Enfin, et bien qu’elle soit utilisée dans beaucoup des applications évoquées précédemment, l’intelligence artificielle pourrait aussi grandement bénéficier de l’ordinateur quantique, en réduisant le temps d’apprentissage et en améliorant le langage naturel, la reconnaissance de vocale, le raisonnement ou la compréhension.

Quels sont les freins à l'utilisation de l'informatique quantique ?

Pourquoi cette technologie n’est-elle pas encore massivement utilisée aujourd’hui ?

Il s’agit avant tout d’une contrainte physique. Pour mener à bien leurs calculs, ces petites unités de mémoire que sont les qbits doivent conserver leurs propriétés quantiques de superposition et d’intrication jusqu’à la fin du calcul. Or les interactions avec l’environnement comme la température ou le champ magnétique finissent fatalement par interrompre ce processus. Un phénomène que les scientifiques qualifient de « décohérence ». Plus le nombre de qbits est grand, plus la puissance de calcul est importante, mais plus ce phénomène l’est également. 

Quelles que soient les pistes d’action envisagées, s’intéresser dès aujourd’hui à ce qui pourrait être la prochaine révolution technologique n’est pas du temps perdu.

Les efforts actuels portent donc sur l’allongement la durée de superposition, ainsi que sur le nombre qbits. Selon le CNRS, le record du nombre de qbits intriqués s’élèverait aujourd’hui au nombre de 20.

Si l’on est encore loin de pouvoir disposer d’un véritable ordinateur quantique généraliste ou d’imaginer des ordinateurs quantiques personnels, les spécialistes s’accordent à dire que de « petits » calculateurs quantiques de 50 à 100 qbits pourraient être disponibles d’ici 5 à 10 ans pour des tâches spécialisées et des algorithmes donnés.

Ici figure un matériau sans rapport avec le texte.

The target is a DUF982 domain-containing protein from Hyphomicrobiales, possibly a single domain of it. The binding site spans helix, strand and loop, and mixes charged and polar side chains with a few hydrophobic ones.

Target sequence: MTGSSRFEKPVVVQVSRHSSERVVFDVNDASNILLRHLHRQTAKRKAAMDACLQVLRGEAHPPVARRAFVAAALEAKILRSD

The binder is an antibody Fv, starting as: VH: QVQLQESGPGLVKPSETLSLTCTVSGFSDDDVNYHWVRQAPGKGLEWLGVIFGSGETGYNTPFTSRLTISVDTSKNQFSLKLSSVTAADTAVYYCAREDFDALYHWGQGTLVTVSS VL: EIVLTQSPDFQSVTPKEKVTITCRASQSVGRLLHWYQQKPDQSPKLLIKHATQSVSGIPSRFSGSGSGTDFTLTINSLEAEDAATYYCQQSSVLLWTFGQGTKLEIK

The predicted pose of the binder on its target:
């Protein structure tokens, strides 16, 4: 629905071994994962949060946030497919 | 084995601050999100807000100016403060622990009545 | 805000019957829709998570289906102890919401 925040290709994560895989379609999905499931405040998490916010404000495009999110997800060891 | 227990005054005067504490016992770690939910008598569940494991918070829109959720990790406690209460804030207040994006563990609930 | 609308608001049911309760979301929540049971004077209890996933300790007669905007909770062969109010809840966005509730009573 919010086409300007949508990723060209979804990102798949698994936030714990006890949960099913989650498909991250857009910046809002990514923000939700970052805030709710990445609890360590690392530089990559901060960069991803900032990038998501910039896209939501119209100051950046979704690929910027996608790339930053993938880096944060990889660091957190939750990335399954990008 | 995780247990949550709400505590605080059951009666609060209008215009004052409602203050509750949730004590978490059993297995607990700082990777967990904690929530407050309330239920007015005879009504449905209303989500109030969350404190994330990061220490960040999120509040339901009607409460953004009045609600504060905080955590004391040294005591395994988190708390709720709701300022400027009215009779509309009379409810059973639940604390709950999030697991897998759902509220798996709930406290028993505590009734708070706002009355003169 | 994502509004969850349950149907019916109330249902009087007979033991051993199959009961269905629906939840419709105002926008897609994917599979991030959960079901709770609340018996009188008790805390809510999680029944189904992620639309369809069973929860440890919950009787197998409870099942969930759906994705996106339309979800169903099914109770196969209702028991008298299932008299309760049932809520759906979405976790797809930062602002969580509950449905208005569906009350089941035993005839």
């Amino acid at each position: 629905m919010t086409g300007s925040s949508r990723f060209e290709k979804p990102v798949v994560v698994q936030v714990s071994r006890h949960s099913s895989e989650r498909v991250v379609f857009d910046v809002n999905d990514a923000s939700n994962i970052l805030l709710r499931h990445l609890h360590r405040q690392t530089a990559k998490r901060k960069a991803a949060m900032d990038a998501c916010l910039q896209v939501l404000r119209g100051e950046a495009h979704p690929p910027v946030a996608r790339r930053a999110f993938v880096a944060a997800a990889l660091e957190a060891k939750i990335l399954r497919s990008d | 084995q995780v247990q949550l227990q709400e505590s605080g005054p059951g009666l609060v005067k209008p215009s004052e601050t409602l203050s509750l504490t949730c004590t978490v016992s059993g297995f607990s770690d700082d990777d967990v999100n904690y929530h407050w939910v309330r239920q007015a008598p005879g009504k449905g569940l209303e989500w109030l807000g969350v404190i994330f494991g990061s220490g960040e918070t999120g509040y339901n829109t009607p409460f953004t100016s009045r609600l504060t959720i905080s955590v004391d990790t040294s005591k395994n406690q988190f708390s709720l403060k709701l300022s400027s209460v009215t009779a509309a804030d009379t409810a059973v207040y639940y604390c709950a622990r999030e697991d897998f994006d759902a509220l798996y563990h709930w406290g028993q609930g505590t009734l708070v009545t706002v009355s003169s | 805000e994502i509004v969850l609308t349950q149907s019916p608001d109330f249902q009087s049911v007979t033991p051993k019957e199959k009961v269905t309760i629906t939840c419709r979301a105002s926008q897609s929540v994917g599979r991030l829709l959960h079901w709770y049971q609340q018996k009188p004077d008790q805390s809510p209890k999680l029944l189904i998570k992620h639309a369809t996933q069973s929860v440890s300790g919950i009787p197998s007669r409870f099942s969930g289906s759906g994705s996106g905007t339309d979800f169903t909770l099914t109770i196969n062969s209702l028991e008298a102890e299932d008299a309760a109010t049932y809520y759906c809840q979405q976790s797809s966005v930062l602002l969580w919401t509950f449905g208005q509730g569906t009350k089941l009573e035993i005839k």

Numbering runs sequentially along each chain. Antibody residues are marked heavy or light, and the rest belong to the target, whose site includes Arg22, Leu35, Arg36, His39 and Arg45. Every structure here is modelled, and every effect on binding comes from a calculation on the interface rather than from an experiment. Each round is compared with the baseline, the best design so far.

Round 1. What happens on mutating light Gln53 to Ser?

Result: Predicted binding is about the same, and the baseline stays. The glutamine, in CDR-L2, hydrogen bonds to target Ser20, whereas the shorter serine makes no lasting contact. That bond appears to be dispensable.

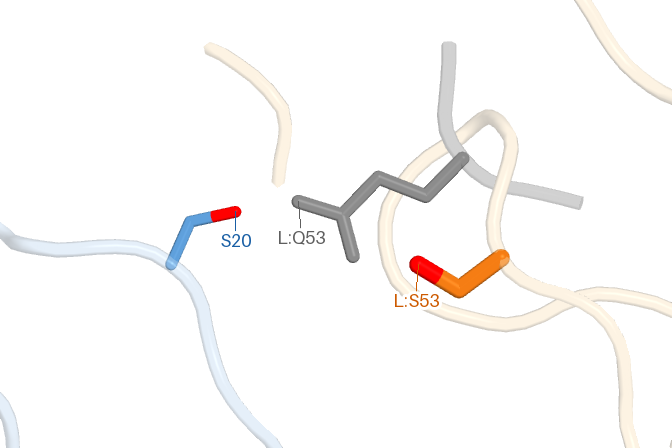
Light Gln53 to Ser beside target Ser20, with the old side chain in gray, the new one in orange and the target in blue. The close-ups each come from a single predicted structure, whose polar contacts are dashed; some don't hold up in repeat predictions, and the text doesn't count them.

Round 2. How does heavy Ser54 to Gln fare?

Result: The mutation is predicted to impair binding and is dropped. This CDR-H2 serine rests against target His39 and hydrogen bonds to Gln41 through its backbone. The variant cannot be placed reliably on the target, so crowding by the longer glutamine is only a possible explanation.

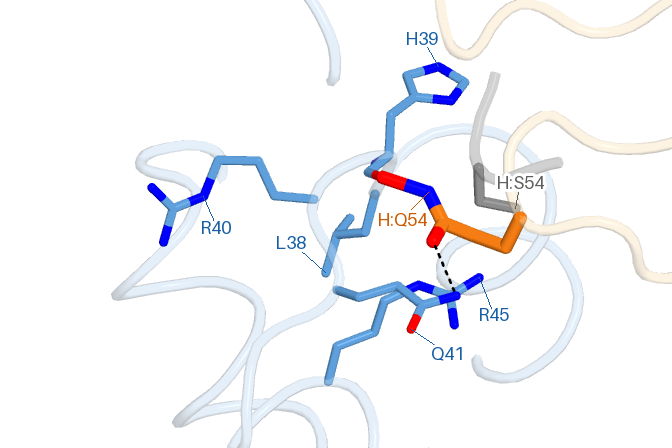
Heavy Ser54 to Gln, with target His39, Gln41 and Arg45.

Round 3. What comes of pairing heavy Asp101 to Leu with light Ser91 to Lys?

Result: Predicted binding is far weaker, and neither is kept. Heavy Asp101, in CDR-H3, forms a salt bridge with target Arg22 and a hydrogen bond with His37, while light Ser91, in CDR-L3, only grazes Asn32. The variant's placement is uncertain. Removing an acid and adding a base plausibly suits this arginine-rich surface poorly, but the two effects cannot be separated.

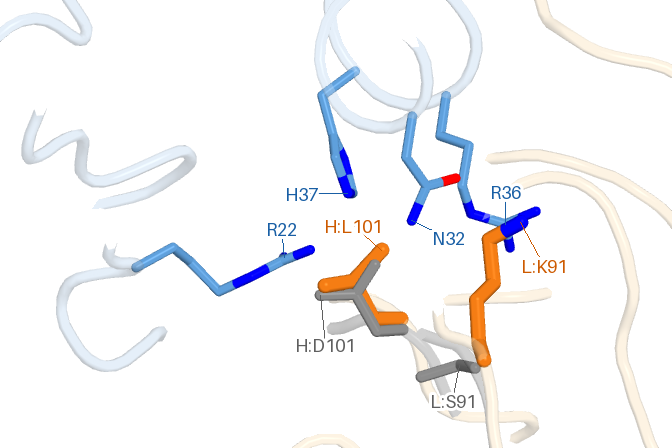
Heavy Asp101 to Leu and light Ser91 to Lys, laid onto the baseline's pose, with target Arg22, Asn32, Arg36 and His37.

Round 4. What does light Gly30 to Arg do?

Certaines entreprises technologiques proposent d’ailleurs déjà de louer des capacités additionnelles de calcul quantique sur le Cloud.

Une course à l’investissement

Au vu des enjeux, les géants technologiques parmi lesquels Google, IBM, Microsoft, mais aussi Tencent, Huawei, Baidu ou encore Alibaba se sont lancés dans une course aux qbits qui fait espérer une augmentation de la capacité des ordinateurs quantiques au cours de la prochaine décennie.

Selon une analyse de la revue Nature, les investisseurs privés ont par ailleurs financé près de 52 start-up depuis 2012, dont la plupart sont issues des laboratoires de recherche.

Investissements privé en faveur de la technologie quantique

450

millions de dollars entre 2017 et 2018

Entre 2017 et 2018 toujours selon cette étude, le montant total de l’investissement privé en faveur de la technologie quantique s’est élevé à plus de 450 millions de dollars, soit plus de quatre fois les montants investis au cours des deux années précédentes. Cette tendance, serait similaire à celle qui avait prévalu aux débuts de l’intelligence artificielle (avant 2010) et laisse penser que les investisseurs tablent comme les scientifiques sur une percée des ordinateurs quantiques d’ici 5 ou 10 ans.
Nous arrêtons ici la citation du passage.